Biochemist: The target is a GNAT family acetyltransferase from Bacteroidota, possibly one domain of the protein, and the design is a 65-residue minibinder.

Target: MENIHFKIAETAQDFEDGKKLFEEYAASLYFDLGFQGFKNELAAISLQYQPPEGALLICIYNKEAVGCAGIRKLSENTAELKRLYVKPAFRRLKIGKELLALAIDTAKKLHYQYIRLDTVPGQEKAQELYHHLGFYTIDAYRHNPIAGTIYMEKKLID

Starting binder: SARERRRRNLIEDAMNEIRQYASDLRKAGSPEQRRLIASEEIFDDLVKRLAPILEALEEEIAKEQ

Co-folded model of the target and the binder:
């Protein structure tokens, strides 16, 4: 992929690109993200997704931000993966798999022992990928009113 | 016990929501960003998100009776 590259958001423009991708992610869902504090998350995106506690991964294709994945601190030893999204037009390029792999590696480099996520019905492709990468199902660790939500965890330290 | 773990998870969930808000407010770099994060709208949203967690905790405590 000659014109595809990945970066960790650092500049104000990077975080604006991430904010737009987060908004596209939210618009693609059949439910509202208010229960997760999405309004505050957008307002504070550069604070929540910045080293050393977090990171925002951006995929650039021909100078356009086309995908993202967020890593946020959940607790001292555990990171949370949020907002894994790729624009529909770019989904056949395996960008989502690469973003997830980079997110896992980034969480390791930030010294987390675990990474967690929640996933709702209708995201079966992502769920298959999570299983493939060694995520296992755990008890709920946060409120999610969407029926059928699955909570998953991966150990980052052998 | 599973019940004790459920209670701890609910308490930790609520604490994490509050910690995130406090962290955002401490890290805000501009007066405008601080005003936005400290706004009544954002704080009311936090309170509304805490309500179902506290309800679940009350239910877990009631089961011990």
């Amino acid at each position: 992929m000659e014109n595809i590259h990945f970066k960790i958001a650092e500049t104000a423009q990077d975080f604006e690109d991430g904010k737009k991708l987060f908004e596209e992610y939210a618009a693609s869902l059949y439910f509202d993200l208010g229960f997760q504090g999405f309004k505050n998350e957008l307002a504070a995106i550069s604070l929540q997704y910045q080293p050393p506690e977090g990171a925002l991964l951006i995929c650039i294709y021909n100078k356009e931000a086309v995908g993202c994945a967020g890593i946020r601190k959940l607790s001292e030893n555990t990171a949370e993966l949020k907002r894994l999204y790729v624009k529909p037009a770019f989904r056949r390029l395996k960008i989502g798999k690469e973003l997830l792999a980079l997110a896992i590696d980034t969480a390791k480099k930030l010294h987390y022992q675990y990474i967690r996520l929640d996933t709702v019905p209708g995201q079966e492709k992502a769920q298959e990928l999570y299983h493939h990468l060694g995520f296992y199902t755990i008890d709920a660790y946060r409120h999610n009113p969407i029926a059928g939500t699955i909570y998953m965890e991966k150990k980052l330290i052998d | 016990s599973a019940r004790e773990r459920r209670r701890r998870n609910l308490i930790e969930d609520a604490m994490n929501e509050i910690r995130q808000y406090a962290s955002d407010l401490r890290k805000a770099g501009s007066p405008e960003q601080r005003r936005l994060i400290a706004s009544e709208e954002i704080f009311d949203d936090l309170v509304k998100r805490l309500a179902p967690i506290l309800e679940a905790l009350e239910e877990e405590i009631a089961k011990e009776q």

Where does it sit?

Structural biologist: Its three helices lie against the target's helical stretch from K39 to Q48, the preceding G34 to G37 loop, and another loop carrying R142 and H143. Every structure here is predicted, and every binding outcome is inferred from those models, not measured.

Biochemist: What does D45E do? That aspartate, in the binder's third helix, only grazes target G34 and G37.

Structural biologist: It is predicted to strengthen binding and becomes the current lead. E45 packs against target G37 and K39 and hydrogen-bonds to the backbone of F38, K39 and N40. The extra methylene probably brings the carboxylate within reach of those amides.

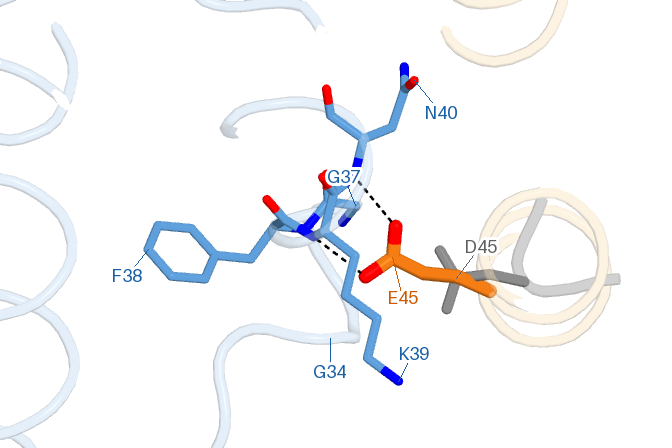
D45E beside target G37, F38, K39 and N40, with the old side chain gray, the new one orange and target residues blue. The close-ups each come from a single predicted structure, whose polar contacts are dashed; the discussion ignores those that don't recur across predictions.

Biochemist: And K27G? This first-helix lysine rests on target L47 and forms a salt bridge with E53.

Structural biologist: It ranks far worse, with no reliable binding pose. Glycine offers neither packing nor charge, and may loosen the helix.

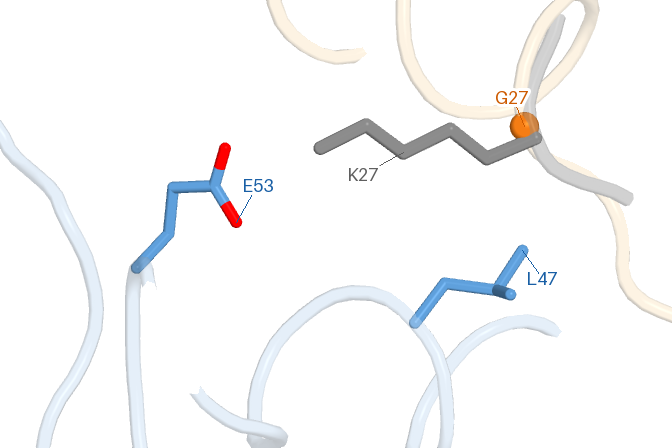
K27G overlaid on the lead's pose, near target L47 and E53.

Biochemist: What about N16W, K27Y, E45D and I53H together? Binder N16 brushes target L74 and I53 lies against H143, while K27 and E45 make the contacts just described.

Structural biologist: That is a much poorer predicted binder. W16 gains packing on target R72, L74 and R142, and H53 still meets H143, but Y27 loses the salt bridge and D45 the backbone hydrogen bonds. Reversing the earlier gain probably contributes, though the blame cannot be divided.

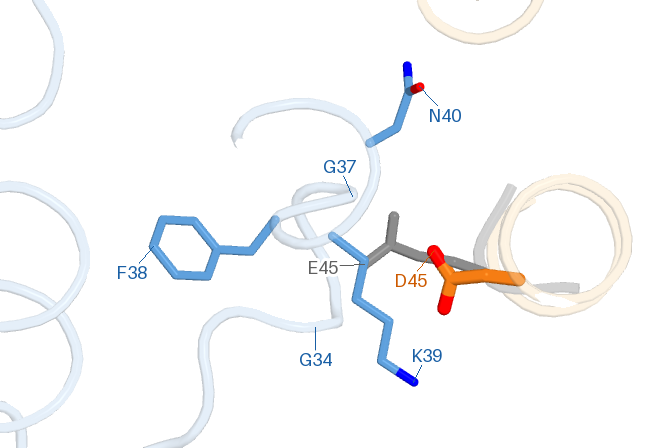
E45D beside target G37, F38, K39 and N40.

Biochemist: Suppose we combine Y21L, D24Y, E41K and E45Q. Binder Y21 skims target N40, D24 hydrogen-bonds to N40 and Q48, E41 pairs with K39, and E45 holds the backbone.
+++
Say how many lines of the data include the word "probably". Nothing other than the number should be given.

_WRITTEN RESPONSE:_ 2